> **Records for this exercise**
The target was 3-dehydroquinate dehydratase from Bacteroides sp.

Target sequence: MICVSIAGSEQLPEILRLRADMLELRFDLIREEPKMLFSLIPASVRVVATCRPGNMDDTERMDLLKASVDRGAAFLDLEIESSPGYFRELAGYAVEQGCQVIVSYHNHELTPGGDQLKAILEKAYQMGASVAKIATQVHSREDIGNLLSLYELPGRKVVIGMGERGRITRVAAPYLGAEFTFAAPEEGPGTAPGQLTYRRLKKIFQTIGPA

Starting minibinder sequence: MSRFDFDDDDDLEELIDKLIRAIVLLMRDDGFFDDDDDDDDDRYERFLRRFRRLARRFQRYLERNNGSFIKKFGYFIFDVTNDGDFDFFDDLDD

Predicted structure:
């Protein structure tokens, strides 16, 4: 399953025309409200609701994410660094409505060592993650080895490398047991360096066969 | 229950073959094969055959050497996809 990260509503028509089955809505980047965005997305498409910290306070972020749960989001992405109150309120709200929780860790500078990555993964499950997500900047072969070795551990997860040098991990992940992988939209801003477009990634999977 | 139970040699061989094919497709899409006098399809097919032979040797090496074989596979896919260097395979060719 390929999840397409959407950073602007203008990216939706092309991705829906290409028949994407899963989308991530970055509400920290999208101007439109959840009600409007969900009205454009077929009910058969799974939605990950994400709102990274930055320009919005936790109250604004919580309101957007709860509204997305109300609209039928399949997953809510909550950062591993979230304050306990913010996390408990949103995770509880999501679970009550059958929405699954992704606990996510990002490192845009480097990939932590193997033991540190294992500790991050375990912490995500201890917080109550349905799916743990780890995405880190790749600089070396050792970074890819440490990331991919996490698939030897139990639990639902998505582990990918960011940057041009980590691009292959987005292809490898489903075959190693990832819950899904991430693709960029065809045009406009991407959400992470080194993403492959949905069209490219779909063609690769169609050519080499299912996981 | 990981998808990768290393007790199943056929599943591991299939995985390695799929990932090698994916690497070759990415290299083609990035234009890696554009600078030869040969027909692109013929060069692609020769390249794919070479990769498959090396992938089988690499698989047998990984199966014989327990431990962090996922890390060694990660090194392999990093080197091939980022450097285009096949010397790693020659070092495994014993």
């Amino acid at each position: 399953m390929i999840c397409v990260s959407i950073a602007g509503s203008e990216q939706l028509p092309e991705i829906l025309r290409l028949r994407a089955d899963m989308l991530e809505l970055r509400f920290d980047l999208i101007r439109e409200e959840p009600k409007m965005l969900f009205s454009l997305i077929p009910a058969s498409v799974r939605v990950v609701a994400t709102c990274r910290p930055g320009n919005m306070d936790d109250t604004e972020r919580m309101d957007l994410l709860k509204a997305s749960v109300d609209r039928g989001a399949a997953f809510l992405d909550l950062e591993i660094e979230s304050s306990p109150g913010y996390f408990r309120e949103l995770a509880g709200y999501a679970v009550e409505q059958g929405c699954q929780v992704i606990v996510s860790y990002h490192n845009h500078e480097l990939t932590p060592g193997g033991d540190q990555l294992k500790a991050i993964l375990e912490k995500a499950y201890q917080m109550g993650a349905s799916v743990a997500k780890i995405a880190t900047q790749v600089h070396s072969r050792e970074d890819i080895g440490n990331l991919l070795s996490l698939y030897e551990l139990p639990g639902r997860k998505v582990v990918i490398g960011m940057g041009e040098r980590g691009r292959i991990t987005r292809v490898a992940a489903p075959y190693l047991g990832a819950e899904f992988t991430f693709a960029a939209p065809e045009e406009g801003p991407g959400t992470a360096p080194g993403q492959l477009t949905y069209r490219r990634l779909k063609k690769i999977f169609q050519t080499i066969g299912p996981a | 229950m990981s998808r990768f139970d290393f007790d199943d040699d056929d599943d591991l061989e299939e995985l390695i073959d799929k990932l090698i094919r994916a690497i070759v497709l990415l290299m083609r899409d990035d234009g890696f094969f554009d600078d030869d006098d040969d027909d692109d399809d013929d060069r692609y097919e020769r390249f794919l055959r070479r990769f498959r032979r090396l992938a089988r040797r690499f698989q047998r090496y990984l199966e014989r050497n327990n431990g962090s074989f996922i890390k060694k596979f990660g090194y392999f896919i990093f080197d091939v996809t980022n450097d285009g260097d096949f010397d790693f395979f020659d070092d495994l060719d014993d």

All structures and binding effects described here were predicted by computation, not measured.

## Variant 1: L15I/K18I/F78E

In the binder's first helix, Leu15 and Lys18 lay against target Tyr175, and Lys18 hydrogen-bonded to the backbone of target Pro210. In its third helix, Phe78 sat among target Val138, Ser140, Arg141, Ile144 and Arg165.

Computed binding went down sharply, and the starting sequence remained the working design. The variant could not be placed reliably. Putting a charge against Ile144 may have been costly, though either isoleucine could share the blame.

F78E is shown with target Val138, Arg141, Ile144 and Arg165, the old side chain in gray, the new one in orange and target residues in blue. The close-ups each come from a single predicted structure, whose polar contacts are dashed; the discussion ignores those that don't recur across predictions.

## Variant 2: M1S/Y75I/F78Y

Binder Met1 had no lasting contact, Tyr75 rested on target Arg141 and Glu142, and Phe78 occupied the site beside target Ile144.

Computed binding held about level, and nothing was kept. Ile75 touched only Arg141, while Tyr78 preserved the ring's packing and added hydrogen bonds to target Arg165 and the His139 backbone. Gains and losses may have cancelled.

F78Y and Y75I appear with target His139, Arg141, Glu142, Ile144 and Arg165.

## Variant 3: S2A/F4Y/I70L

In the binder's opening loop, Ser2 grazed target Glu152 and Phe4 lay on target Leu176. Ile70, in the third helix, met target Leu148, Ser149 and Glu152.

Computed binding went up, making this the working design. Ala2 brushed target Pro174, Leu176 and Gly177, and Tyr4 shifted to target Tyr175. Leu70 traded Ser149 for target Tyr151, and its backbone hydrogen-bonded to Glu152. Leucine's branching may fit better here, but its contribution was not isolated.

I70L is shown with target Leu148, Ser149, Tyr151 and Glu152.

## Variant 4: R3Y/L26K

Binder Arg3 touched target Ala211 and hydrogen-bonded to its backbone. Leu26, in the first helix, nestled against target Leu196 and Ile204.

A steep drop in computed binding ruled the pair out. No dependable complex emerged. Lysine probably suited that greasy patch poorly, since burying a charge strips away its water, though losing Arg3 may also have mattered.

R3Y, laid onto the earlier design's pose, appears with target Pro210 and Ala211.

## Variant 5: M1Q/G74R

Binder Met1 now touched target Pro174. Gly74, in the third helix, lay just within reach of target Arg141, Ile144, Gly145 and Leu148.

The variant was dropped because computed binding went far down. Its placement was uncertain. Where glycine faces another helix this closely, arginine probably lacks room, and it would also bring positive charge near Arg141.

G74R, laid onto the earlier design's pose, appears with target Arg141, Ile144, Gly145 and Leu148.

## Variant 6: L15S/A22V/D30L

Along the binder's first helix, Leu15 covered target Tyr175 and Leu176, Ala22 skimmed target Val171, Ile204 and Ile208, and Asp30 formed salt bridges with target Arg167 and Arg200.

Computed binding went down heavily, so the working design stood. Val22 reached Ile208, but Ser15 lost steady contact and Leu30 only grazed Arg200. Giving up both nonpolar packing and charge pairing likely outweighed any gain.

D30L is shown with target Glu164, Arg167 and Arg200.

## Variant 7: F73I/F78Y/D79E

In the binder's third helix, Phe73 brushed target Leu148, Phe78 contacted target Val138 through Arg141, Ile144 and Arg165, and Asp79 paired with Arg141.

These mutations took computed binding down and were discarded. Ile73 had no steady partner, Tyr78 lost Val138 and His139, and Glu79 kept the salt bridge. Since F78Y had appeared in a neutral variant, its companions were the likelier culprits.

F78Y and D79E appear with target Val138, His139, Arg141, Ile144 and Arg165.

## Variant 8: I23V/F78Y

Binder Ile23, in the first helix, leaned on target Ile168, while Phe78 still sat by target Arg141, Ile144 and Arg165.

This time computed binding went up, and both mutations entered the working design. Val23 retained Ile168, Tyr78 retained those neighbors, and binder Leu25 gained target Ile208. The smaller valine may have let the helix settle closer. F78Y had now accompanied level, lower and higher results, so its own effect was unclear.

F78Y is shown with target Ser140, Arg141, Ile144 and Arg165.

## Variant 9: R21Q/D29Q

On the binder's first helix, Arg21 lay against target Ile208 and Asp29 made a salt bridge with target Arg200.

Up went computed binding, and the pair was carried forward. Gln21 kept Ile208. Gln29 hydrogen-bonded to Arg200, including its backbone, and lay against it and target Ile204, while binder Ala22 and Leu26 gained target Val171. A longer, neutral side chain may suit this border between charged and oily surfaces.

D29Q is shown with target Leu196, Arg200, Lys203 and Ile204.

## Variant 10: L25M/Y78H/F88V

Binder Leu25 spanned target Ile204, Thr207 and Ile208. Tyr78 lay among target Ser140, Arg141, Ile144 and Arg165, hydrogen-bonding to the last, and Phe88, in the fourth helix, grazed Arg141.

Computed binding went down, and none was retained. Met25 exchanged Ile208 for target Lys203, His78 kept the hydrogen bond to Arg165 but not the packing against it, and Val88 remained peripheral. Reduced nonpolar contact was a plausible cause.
==
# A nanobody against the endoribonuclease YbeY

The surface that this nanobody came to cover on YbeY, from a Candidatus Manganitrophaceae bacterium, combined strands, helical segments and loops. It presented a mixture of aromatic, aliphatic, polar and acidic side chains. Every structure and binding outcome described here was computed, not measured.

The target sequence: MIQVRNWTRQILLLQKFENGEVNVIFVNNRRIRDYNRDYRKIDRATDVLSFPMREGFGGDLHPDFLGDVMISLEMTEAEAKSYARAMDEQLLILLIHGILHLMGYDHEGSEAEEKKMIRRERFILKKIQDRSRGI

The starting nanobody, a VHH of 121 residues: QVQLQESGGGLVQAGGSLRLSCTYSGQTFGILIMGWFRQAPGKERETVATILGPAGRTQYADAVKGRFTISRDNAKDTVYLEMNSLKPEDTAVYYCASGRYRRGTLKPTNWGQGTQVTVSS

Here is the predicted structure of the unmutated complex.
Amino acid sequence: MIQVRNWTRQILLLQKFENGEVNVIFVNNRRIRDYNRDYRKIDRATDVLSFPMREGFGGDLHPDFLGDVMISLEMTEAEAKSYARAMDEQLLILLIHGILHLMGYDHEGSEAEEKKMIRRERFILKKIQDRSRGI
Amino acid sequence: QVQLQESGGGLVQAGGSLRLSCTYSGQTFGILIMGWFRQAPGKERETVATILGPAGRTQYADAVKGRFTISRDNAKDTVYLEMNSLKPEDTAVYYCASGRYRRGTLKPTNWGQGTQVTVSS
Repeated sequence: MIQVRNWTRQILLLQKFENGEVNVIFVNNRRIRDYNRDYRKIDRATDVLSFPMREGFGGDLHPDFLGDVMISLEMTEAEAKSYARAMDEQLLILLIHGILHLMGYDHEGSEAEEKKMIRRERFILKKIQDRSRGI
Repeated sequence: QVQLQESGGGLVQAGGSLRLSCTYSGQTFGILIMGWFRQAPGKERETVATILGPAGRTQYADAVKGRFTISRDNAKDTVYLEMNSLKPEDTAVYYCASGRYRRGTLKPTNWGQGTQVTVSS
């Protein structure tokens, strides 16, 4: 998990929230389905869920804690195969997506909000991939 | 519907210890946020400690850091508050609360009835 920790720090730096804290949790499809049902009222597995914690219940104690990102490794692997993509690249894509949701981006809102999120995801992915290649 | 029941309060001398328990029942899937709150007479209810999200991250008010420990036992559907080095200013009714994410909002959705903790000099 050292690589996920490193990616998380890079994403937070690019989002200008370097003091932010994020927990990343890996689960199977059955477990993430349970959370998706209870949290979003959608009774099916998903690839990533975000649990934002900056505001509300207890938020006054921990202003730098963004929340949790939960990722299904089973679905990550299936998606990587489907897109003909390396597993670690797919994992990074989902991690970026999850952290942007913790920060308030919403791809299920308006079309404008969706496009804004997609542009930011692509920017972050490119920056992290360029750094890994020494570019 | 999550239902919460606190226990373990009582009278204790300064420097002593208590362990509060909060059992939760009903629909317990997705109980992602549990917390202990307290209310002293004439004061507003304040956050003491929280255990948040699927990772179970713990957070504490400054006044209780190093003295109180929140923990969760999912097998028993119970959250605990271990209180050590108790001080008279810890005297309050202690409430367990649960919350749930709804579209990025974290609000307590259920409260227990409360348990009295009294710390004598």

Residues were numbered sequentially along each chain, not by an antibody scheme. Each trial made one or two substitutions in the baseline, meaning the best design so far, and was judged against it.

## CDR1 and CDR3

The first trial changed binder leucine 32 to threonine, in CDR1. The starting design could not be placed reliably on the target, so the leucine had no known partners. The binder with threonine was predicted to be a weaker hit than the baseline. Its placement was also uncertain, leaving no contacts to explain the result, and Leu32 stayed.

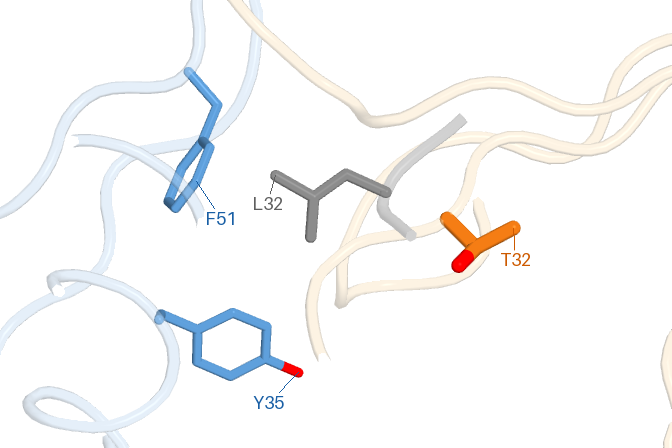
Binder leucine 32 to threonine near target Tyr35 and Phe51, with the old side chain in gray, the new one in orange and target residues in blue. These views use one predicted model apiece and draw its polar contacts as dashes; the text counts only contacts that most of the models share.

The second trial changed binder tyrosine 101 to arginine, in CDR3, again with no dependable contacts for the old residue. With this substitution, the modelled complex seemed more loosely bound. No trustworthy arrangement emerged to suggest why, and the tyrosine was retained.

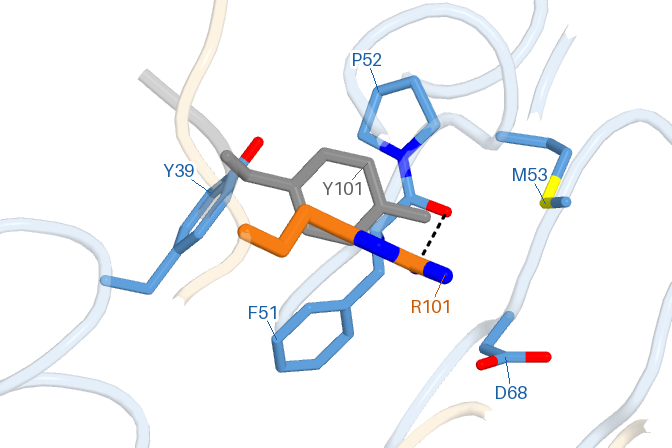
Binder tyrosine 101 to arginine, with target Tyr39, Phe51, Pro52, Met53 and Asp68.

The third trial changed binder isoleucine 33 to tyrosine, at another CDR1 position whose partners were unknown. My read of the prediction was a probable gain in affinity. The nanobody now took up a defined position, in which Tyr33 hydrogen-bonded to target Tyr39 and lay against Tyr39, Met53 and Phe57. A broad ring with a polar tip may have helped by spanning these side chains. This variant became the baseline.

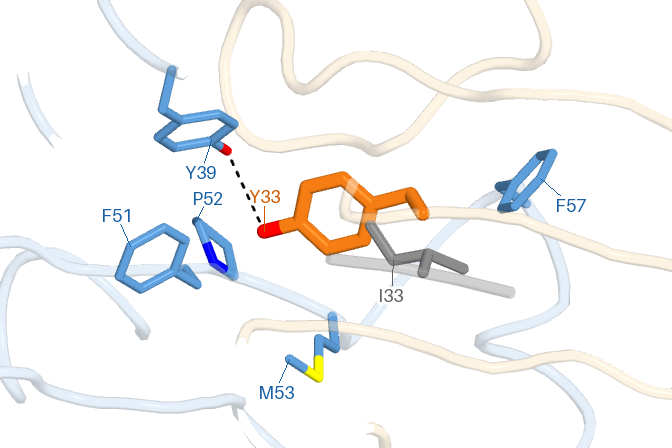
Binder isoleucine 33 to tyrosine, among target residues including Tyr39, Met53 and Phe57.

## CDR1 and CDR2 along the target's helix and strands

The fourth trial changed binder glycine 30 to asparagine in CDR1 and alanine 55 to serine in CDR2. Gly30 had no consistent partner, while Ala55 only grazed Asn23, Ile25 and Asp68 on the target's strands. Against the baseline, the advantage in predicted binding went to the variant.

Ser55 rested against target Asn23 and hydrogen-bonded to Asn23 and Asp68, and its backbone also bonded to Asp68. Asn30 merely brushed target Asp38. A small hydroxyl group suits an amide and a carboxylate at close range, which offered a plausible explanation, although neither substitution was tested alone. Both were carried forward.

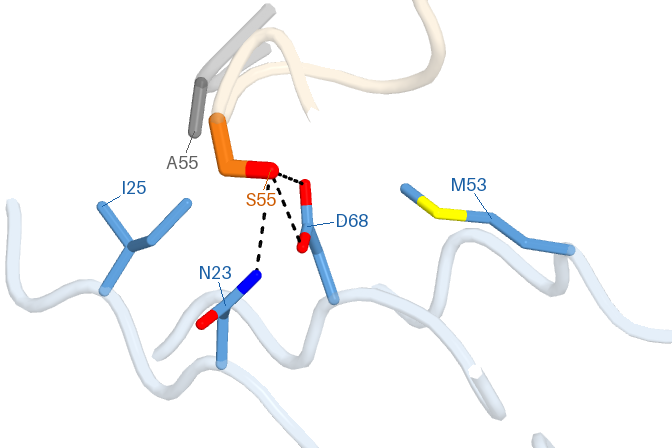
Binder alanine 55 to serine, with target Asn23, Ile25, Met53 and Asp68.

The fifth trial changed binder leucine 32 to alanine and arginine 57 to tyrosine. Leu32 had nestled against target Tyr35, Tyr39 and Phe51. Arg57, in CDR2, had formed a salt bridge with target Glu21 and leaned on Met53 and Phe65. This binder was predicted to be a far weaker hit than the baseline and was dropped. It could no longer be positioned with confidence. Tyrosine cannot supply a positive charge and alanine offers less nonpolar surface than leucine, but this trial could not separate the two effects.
==
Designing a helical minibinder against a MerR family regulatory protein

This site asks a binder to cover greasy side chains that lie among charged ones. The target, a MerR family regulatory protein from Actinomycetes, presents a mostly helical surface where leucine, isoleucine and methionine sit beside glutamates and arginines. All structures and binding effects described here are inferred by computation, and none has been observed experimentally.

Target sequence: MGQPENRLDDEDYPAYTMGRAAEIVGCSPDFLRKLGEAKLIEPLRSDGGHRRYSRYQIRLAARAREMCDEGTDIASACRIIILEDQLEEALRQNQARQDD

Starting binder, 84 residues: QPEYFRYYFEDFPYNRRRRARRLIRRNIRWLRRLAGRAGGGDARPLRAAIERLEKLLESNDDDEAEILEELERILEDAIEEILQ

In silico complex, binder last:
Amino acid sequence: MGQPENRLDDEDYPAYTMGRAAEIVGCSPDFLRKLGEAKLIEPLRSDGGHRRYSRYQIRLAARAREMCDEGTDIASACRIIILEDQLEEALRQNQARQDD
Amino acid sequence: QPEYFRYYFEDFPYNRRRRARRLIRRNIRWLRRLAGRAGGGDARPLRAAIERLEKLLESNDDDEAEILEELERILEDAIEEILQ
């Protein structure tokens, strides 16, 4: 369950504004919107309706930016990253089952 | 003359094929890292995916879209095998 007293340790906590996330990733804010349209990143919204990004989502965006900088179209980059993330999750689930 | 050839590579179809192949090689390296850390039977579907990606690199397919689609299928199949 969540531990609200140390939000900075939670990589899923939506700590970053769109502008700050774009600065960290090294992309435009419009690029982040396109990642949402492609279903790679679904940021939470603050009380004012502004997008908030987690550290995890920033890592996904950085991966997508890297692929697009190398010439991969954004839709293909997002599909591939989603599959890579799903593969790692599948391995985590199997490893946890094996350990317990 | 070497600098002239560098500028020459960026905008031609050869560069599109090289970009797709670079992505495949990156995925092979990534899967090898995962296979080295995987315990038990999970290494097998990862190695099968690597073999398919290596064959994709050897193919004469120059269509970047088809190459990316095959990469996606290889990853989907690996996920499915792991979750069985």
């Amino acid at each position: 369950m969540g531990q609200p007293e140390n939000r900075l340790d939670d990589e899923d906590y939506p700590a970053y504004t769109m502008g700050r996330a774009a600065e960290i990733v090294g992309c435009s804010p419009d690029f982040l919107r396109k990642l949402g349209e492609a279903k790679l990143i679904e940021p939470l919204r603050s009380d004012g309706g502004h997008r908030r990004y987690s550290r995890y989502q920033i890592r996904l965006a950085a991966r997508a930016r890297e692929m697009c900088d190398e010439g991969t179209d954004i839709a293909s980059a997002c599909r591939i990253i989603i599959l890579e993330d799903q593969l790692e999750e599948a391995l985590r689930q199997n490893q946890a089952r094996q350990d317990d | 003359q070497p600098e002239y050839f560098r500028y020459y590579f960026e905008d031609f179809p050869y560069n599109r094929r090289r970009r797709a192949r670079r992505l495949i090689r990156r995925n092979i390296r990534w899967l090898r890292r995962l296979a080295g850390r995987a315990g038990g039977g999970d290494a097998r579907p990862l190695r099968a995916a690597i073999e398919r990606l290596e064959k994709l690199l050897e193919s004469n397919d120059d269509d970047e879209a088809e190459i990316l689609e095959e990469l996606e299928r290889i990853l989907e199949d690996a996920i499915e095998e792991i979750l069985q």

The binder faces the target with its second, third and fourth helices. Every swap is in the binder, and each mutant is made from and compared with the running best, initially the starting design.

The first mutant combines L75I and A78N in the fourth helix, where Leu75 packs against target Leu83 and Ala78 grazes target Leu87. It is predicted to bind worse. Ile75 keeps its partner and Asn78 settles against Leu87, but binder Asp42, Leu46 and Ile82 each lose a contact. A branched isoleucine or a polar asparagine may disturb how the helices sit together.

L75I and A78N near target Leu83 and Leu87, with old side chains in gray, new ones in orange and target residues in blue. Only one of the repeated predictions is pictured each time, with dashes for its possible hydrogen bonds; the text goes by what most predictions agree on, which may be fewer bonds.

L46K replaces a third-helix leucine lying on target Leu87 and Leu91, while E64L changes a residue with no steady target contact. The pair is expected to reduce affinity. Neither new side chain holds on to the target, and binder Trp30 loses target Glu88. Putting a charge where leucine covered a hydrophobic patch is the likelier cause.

> **Work order**
Some lines in the data above may hold the word "MGQPENRLDDEDYPAYTMGRAAEIVGCSPDFLRKLGEAKLIEPLRSDGGHRRYSRYQIRLAARAREMCDEGTDIASACRIIILEDQLEEALRQNQARQDD". Say how many, with no other words.

> **Result for this task**
2